In the past two years, the Chinese Government has been accused of an “offensive against Christianity,” including church demolition, for example. Will the “sinicization” put an end to this alleged persecution?
Directives and policies are becoming more and more rigid. They are creating and they will create more tensions. However, we must avoid an apocalyptic description of reality. The dramatization of all the news coming from China does not help the Chinese Christians, who try to “get away” from all this confusion and live their faith in their daily life.
Most communities continue to meet and pray in official churches. The situation differs from place to place, for reasons that remain unclear. But it should be emphasized that the present situation does not compare with the persecutions suffered during the Cultural Revolution [1966-1976].
How do you assess the significance and impact of the recent agreement [announced on September 22] between the Vatican and Beijing on the appointment of the Chinese bishops?
The agreement establishes a mechanism for the appointment of bishops “in the future,” which should eliminate a major source of tension seen in the past. Obviously both parties want to come to an understanding of nominations - and this will be put to the test with the first choices made.
Both parties also want to maintain the possibility of adjusting the process according to the difficulties they may encounter along the way.
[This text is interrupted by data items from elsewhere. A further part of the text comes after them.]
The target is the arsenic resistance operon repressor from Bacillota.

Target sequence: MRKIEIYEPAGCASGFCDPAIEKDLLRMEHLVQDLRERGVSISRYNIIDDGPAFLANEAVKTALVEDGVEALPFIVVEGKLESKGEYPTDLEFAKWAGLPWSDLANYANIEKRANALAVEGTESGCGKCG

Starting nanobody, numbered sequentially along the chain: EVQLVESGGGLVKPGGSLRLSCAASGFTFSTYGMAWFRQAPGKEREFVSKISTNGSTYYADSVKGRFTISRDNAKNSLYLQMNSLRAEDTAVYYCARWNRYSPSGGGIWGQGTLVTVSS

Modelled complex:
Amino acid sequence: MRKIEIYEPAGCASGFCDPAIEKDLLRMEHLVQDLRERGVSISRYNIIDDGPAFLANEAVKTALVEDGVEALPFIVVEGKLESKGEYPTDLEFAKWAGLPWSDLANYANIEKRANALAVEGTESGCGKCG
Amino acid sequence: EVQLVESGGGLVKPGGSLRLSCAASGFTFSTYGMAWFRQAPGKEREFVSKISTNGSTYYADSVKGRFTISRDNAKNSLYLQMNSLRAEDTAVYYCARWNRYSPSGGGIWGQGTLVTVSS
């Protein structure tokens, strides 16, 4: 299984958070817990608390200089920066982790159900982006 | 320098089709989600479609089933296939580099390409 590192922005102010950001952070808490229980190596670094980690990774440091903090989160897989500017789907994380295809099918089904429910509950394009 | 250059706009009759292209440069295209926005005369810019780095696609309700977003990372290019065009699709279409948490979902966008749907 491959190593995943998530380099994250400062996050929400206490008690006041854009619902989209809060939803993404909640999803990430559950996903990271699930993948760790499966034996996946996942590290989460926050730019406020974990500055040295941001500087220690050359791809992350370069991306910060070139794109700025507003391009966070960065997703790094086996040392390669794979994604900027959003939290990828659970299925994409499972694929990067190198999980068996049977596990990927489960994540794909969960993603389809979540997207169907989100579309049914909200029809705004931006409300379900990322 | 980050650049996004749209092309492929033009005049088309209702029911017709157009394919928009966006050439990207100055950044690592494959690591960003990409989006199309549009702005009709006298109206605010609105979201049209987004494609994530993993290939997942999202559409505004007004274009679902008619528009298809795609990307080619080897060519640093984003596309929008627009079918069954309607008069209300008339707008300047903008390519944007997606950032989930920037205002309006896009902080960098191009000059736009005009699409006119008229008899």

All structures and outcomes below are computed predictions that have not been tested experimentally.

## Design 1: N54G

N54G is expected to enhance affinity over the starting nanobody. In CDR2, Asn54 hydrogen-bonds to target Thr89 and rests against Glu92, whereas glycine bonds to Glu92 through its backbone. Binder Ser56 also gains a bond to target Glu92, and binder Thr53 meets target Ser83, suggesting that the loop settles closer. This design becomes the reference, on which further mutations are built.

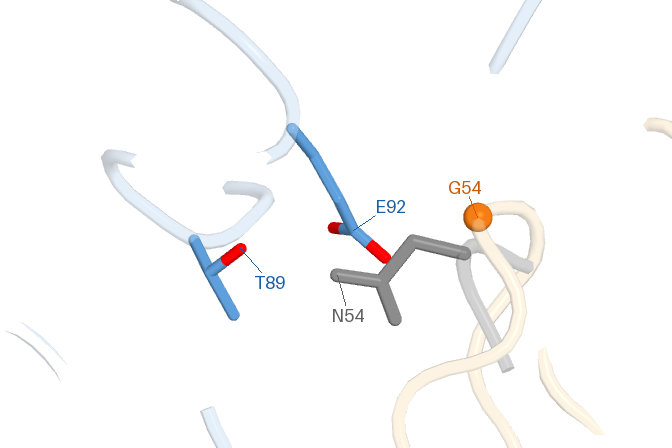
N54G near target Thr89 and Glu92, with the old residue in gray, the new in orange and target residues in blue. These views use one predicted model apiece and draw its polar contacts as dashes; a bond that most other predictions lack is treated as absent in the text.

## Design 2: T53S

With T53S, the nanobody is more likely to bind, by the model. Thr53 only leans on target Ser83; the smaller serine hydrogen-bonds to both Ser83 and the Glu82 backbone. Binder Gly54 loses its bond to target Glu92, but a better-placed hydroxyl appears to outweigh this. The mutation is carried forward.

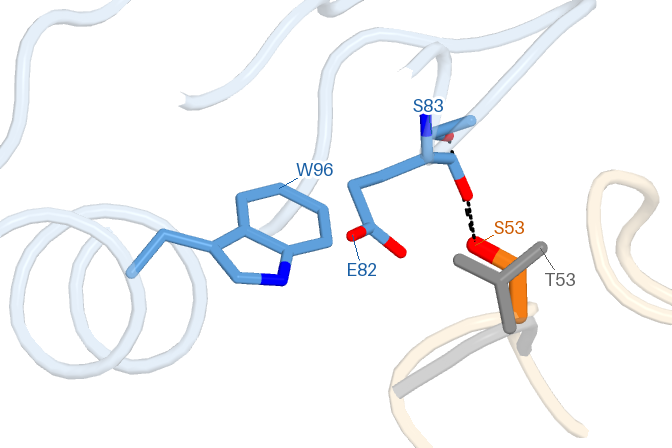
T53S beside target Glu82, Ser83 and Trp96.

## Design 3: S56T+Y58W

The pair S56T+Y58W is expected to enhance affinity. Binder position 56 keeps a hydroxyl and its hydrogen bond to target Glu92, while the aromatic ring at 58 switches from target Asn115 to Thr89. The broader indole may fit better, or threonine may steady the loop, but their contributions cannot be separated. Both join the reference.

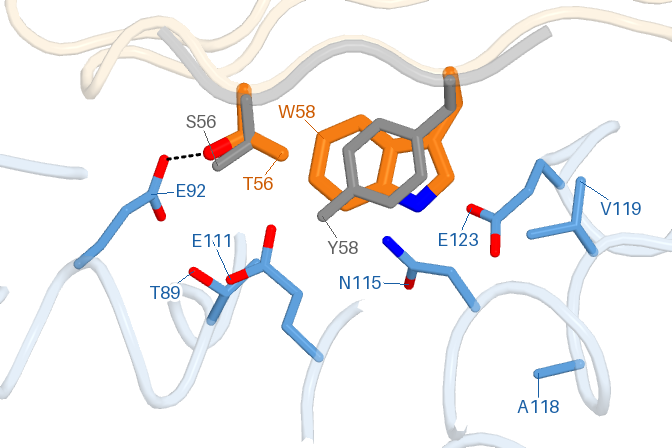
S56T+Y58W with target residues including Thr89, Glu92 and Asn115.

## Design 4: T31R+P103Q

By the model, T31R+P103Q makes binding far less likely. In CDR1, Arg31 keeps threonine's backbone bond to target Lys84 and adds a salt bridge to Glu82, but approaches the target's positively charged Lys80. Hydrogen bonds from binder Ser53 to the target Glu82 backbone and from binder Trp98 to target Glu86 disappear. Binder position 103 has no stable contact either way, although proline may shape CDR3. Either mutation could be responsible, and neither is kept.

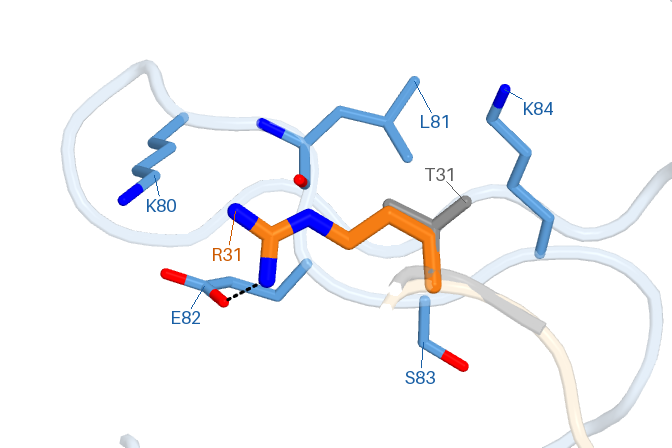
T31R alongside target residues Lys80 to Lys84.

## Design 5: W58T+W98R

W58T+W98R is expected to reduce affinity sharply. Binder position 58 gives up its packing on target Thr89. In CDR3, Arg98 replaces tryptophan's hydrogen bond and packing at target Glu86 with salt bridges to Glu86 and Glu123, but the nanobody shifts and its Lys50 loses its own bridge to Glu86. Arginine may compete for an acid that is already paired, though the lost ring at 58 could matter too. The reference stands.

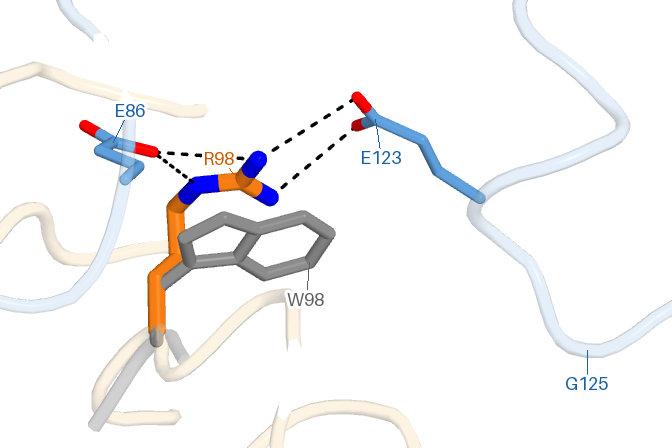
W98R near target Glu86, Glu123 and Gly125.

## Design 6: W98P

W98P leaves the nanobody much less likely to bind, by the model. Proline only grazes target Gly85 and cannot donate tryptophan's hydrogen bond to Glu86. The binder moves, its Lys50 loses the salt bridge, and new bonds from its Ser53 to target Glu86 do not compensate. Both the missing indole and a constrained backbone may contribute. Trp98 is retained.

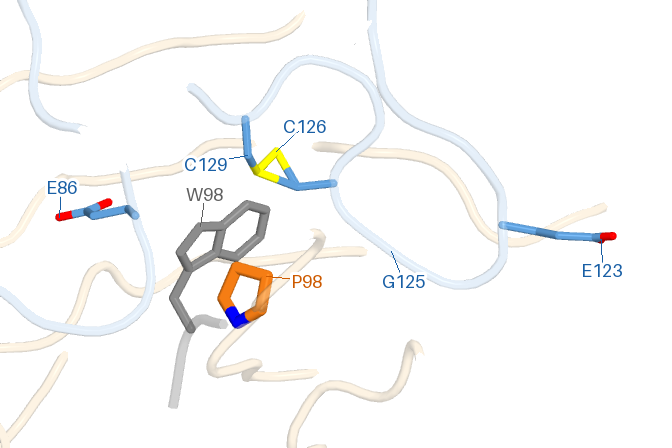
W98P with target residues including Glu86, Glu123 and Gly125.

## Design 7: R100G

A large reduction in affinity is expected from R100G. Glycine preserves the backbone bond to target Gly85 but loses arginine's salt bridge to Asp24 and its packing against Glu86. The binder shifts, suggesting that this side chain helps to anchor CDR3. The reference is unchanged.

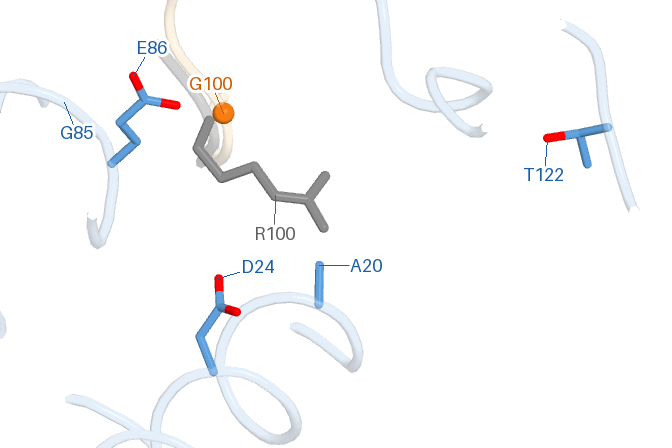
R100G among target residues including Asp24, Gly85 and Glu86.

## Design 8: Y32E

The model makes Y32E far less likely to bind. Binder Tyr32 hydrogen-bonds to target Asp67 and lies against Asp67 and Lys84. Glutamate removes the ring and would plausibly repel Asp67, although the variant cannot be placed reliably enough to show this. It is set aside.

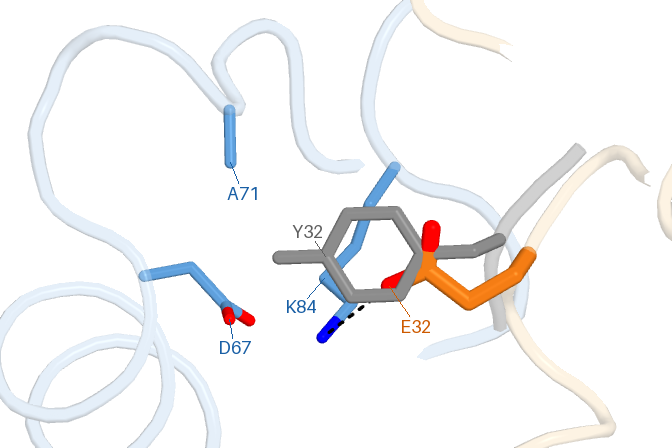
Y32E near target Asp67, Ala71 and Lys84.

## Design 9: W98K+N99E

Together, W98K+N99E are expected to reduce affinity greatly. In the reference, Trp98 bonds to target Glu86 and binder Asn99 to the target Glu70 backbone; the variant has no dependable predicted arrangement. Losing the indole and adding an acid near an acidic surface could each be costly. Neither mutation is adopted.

The exact mechanism is not known, but of course it aims for a consensus on the most appropriate candidates. This is a mechanism to build trust, allowing for new and deeper discussions. Eliminating this specific source of tension (which does not mean that all sources of tension are eliminated!) could help the dialogue between the Vatican and China on issues such as refugees and global warming. For the Vatican, we need to involve China in an active and positive way if we are to advance issues of global governance.
In a context of increasing religious tensions and constraints, this agreement is seen as a sign that the strict policies recently applied by the Chinese Government can be mitigated and balanced. Of course, all this needs to be proven. The status of the current bishops of the ‘clandestine’ Church has not yet been clarified. There may be an unwritten agreement or understanding for a greater tolerance of these bishops on the part of the Chinese Government, or the possibility of them joining a future unified Episcopal Conference. This may be the most difficult part of what remains to be done, which may explain the emphasis on the fact that the agreement is provisional. There is, therefore, much work to be done and pitfalls to avoid. However, the fact that, for the first time, China recognizes the legitimacy of the Vatican in appointing the bishops represents a very important step forward.
The Vatican seems to focus on ecclesiastical goals while China is probably still expecting a political agreement, with the reestablishment of diplomatic relations, to the detriment of Taiwan. What is your opinion?
Chinese policy has several objectives at the same time, and these objectives may be contradictory or expressed differently by one or other Chinese interlocutor. A monolithic perception of China and its objectives must be avoided. When certain limits are exceeded, it must be said clearly and, once again, more serious problems may arise in the future than the present ones. It is necessary, however, and with all vigor, to continue the dialogue, to give Catholics more space in their own society. We must remain lucid, but we will not help the Chinese Catholics if we continually demonize China, as some American media do, for reasons that are not only religious.